Konumuz mutfak kültürü olduğundan tabii ki de burada da değinmek istediğim esas mesele, zeytinyağının mutfaktaki kullanım alanları ve bunun yörenin birbirinden lezzetli ürünleri ile birleşmesi. Özellikle sonbahar ve kış mevsimlerinde bu bölgenin sunduğu ot çeşitliliği başlı başına bir zenginliktir. Antioksidan değeri yüksek olan bu otları sadece suda biraz haşlayıp zeytinyağı ile servis etmenin dışında onlara başka hiçbir müdahalede bulunmak gerekmez. Balık mevsiminin açılmış olması ile buradaki balık kültürü de birçok yöreden farklılık gösterir. Balıkların ya zeytinyağında tavası yapılır ya da buğulama olarak pişirilen balık üzerine zeytinyağı dökülerek tüketilir.
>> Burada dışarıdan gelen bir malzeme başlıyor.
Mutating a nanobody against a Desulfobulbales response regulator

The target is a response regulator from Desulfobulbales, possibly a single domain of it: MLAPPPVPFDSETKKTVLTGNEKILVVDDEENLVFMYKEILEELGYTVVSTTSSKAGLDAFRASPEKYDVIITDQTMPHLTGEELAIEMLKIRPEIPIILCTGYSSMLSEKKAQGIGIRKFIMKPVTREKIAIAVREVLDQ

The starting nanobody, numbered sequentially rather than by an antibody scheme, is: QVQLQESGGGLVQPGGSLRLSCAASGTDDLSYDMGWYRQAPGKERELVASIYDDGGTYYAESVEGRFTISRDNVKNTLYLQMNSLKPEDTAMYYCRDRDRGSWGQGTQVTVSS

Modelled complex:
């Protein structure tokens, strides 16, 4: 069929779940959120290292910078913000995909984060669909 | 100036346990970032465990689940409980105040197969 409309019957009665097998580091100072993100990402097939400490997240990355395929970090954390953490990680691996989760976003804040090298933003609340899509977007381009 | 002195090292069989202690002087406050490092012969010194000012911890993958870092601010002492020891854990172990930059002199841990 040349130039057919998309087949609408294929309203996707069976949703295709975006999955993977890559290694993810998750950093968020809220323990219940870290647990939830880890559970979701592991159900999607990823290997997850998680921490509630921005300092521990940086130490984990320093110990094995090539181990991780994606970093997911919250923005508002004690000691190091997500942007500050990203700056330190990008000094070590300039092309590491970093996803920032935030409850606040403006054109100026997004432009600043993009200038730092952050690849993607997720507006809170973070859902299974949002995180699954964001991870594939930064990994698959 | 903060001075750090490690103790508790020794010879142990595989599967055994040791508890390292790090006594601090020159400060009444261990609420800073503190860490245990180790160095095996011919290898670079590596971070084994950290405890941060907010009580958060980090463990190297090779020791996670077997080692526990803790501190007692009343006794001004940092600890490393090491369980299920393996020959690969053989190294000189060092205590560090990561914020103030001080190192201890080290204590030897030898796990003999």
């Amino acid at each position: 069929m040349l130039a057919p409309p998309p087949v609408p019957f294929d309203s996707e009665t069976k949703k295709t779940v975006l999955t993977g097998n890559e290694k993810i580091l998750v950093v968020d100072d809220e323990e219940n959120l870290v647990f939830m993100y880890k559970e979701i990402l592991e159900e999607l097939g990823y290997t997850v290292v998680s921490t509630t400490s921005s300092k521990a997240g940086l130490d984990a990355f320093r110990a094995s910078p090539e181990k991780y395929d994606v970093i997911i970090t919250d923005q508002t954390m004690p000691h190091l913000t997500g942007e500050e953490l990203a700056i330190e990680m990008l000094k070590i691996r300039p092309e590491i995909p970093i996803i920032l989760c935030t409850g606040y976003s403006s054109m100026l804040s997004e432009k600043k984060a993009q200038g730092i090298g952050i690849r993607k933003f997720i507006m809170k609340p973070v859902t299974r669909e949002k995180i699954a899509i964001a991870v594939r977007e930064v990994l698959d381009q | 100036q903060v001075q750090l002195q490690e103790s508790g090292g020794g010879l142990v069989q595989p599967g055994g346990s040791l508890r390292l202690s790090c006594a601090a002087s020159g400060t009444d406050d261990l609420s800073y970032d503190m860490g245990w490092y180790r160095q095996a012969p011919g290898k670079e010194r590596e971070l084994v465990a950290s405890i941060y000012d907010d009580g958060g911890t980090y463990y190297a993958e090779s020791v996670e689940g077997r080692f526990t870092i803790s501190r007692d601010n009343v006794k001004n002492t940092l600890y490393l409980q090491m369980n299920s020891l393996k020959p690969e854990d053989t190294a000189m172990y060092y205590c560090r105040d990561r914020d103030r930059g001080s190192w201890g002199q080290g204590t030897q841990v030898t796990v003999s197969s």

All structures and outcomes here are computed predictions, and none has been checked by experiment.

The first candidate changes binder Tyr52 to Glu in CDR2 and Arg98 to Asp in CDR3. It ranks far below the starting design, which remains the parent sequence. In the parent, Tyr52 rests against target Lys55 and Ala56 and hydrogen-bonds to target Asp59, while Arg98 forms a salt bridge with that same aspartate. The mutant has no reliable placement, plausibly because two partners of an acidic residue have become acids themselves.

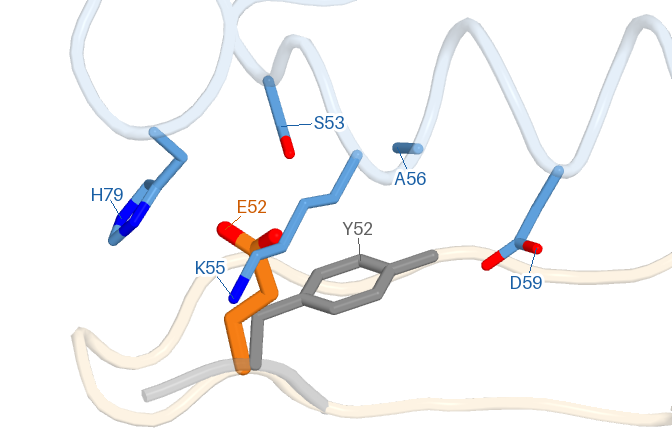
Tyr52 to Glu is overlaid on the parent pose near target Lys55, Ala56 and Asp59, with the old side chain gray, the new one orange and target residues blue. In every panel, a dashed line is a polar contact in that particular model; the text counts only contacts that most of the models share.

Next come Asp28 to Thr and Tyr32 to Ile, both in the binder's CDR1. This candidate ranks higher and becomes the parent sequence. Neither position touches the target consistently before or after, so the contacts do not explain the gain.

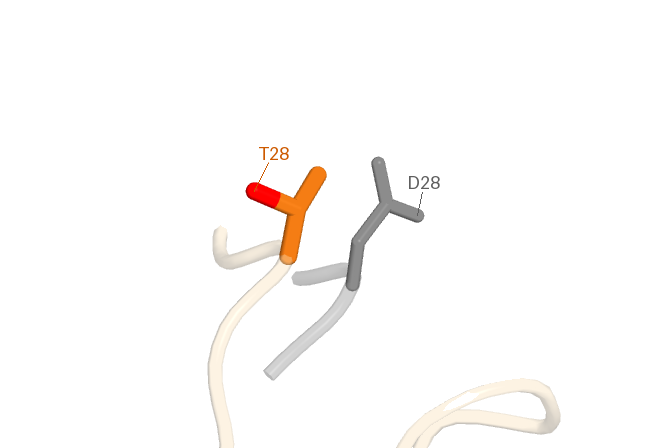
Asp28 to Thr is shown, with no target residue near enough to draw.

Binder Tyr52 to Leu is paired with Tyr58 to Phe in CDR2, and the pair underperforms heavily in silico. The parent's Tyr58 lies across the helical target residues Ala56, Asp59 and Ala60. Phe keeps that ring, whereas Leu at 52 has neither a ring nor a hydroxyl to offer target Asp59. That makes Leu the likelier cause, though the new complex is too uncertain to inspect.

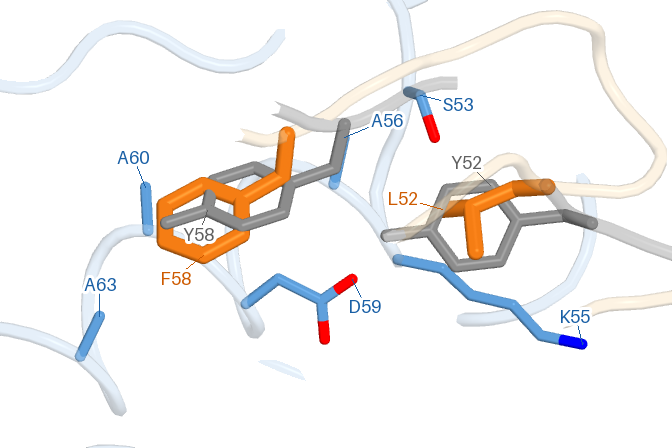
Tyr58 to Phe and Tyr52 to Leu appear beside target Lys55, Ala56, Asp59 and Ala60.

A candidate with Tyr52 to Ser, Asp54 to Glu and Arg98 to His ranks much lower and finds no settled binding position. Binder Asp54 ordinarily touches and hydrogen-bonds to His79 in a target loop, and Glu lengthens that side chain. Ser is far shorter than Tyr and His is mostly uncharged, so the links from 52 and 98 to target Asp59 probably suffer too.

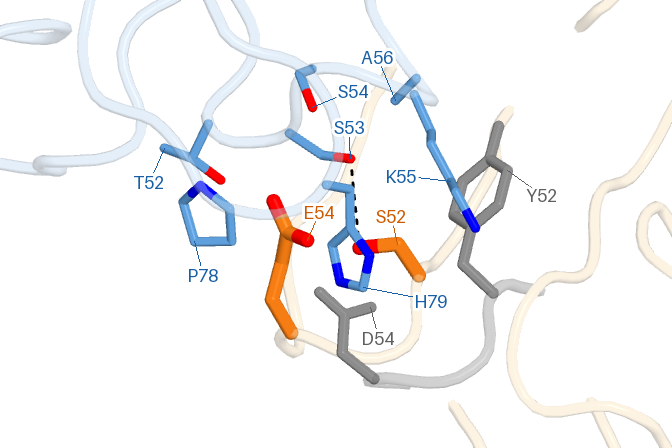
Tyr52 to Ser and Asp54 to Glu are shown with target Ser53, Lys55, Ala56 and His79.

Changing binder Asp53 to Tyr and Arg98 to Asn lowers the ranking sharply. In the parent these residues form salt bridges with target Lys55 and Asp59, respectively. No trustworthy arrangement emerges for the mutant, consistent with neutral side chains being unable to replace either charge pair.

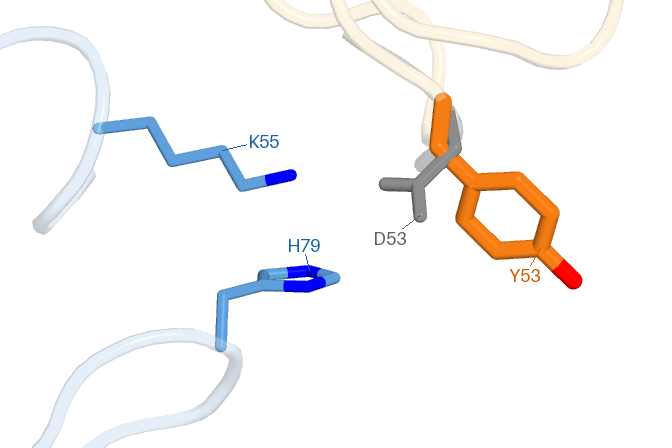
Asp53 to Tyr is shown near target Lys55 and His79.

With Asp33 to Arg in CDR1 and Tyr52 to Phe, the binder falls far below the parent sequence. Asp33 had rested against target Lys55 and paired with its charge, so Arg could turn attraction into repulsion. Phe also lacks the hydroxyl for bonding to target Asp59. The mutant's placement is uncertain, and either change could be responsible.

Bütün sıcak sebze yemeklerinde de kullanılan zeytinyağı adeta her yemeğe katılması gereken bir vitaminmiş gibi tüm yemeklerin daha sağlıklı bir şekilde sofralarımıza gelmesini sağlar.

Buraya olan göçler ile iyice zenginleşen mutfak kültürü ve her yemeğin baş tacı olan zeytinyağı ile bölge, bütün dünyaca en sağlıklı olduğu kabul edilen Akdeniz diyetinin en güzel örneklerini temsil eder. Bölgenin en kendine has ve bir nevi fakirlikten doğan lezzetlerinden bir tanesi de Ada köftesidir. Fakirlik dememin sebebi içindeki ekmek miktarının bolluğu. Ama kekikle lezzetlendirilmiş olması ve zeytinyağında kızartılması ile aslında lezzet açısından tam bir zenginlik örneğidir. Denemenizi tavsiye ederim Afiyet olsun.

Ada Köftesi

Midilli’den Ayvalık’a göç etmiş, Ayvalık’a has bir köfte türüdür. Bolca kekik kullanıldığından çok lezzetlidir. İçinin hafif sulu olması sulandırılmış ekmek konmasından ileri gelir. Bundan da anlaşılacağı gibi dar gelirlinin “lezzetli, besleyici ve hayli karın doyurucu bir yemeğidir.

Malzemeler

400 gr. Dana kıyması

5 dilim Bayat ekmek, kenarları alınmış ve ıslatılmış

1 adet Soğan, rendelenmiş

1 adet Yumurta

2 çay kaşığı Tuz

1 çay kaşığı Karabiber

3 çay kaşığı Kekik

3 çorba kaşığı Un

6 çorba kaşığı Sızma Zeytinyağı

Yapılışı

Dana kıymasını, ıslatılmış bayat ekmek, soğan, yumurta, tuz, karabiber ve kekik ile birlikte geniş bir kasede iyice yoğurun. Parmak büyüklüğünde köfteler hazırlayın ve 2 saat buzdolabında dinlendirin. Pişireceğiniz zaman köfteleri unlayın ve önceden tavada ısıttığınız zeytinyağında kızartın. Yanında marul salatası yada kızartılmış patates ile servis edebilirsiniz.